__What needs to be done__
You are to retype exactly the line with "I to H at position 64, with" and every line after it in the entries below.

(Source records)

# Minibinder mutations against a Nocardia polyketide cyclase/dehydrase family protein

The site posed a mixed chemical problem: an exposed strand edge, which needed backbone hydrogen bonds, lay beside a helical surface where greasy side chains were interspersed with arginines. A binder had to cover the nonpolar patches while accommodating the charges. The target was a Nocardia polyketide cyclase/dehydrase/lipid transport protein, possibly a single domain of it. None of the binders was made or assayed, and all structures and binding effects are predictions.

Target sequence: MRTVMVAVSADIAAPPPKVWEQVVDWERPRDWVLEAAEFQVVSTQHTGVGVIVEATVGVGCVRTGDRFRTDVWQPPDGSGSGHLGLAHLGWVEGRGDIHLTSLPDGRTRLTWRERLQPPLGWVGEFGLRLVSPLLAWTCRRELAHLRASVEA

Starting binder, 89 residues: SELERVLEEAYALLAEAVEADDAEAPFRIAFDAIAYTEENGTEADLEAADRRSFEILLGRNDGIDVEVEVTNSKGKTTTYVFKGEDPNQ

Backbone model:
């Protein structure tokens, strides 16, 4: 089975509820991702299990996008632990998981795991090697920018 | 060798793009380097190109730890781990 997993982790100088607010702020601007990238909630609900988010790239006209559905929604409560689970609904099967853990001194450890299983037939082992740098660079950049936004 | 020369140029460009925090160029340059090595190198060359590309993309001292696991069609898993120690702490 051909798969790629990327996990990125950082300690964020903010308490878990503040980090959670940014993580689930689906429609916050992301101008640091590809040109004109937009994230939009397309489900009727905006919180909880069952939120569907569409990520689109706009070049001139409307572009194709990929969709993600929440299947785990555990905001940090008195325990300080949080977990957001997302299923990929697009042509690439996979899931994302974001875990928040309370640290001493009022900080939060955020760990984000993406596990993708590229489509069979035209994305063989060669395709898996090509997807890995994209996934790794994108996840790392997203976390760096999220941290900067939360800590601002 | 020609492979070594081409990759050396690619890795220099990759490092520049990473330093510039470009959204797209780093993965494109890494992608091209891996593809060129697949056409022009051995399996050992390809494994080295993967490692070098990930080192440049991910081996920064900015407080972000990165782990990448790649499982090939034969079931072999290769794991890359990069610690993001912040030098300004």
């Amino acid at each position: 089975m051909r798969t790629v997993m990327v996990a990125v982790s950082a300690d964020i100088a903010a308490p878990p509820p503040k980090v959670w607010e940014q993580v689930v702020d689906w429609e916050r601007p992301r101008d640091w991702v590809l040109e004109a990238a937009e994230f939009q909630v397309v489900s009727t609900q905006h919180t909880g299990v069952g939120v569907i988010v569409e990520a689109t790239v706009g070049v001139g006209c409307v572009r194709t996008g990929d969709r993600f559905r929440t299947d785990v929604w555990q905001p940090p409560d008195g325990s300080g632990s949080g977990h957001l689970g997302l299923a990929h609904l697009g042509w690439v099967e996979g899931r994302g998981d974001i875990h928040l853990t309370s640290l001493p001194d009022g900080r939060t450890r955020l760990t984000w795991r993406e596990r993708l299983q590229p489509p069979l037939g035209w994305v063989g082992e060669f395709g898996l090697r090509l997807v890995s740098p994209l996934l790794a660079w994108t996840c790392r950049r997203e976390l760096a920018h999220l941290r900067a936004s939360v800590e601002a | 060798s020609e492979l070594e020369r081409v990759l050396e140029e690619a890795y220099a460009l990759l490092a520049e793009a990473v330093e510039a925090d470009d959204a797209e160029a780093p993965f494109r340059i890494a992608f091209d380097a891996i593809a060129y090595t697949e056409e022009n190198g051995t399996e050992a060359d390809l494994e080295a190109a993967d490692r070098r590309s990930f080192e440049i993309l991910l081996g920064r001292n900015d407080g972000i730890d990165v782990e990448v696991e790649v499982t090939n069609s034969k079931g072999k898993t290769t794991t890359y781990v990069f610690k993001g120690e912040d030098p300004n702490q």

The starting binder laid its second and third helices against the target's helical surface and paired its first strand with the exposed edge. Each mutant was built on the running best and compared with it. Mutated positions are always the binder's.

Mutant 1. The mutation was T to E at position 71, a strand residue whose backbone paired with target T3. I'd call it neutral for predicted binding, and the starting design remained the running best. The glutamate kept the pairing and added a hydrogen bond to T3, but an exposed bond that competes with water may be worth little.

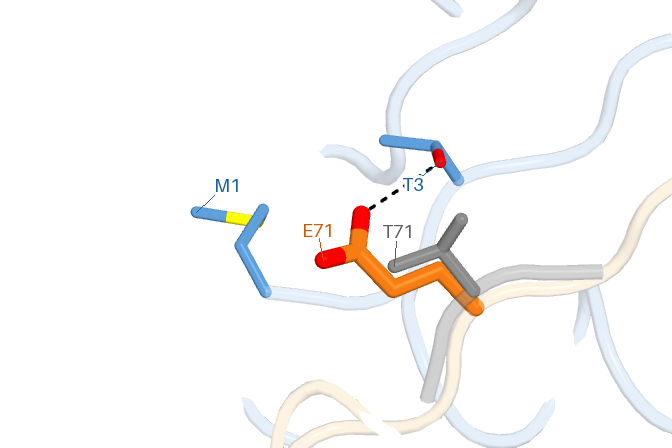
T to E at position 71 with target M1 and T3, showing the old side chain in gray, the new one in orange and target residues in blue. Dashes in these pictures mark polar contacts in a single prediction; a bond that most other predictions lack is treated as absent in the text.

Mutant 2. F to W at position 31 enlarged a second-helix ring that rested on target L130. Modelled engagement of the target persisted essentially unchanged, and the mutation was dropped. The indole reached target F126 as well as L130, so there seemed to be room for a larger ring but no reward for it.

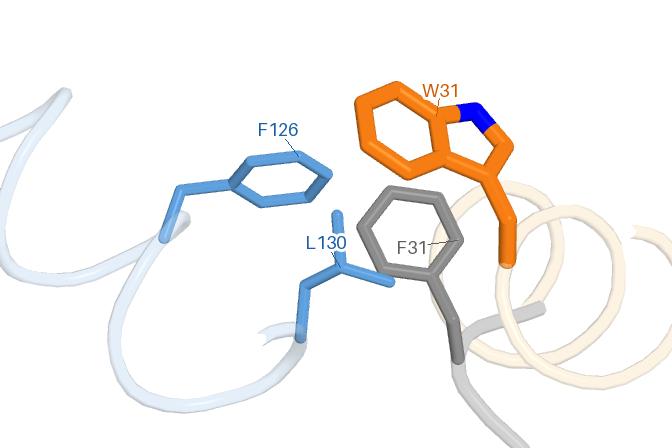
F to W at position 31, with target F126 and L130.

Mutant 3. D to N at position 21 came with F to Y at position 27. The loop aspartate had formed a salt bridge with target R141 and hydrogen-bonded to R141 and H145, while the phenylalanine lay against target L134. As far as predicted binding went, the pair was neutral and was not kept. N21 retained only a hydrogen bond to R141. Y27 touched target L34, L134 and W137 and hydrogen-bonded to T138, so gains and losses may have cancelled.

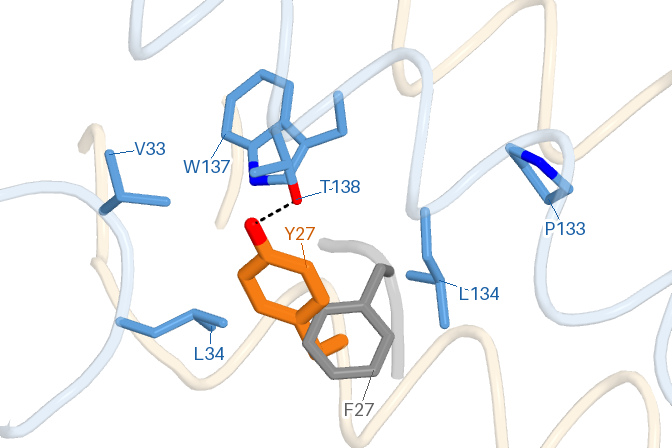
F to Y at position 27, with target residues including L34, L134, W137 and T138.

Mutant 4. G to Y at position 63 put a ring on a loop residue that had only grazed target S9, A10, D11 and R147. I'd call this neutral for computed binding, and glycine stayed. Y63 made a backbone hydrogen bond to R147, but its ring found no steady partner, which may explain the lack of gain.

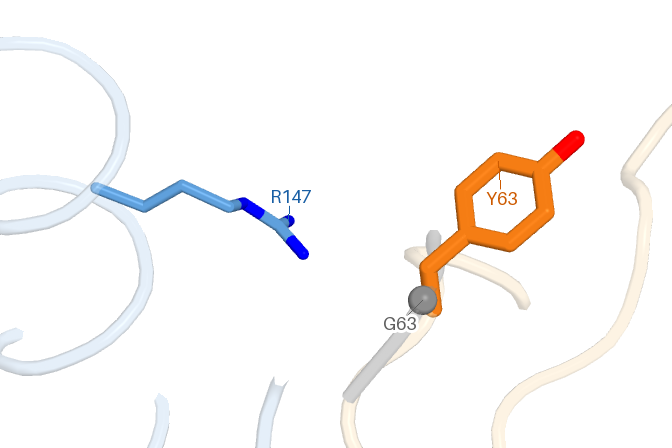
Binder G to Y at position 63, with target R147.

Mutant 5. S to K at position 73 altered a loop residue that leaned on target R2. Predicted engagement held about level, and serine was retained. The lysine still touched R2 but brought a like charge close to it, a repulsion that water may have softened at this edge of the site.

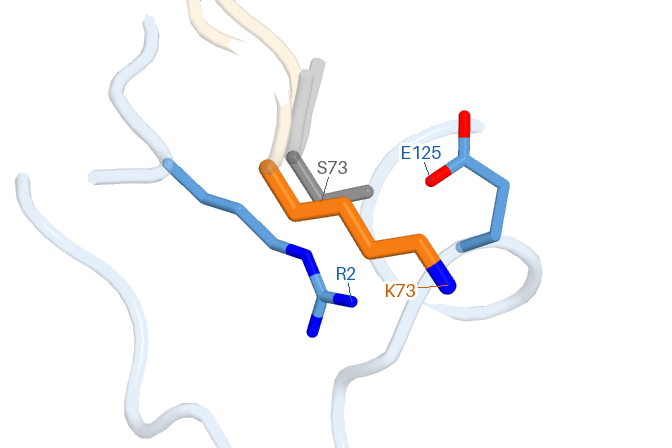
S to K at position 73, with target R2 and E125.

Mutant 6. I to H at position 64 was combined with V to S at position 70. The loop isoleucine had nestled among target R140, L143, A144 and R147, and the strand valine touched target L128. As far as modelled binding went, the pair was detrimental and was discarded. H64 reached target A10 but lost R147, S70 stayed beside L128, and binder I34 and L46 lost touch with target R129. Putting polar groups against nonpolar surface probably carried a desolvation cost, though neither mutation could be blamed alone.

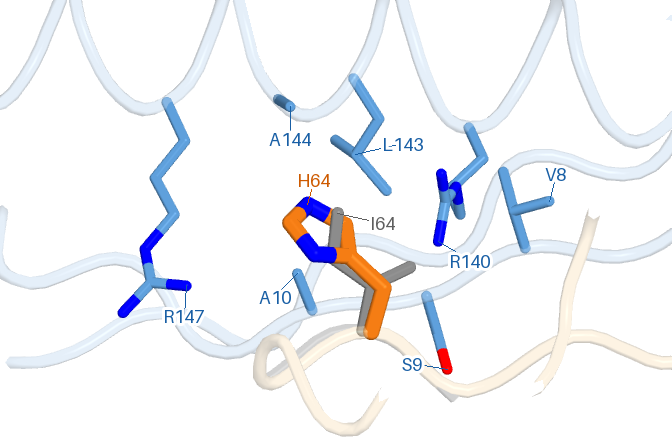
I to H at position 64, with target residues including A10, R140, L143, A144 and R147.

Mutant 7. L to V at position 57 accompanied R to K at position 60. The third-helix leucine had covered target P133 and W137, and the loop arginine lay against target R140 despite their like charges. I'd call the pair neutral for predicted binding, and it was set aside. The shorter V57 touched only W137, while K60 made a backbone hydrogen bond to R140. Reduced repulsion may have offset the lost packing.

__Expected answer__
I to H at position 64, with target residues including A10, R140, L143, A144 and R147.

Mutant 7. L to V at position 57 accompanied R to K at position 60. The third-helix leucine had covered target P133 and W137, and the loop arginine lay against target R140 despite their like charges. I'd call the pair neutral for predicted binding, and it was set aside. The shorter V57 touched only W137, while K60 made a backbone hydrogen bond to R140. Reduced repulsion may have offset the lost packing.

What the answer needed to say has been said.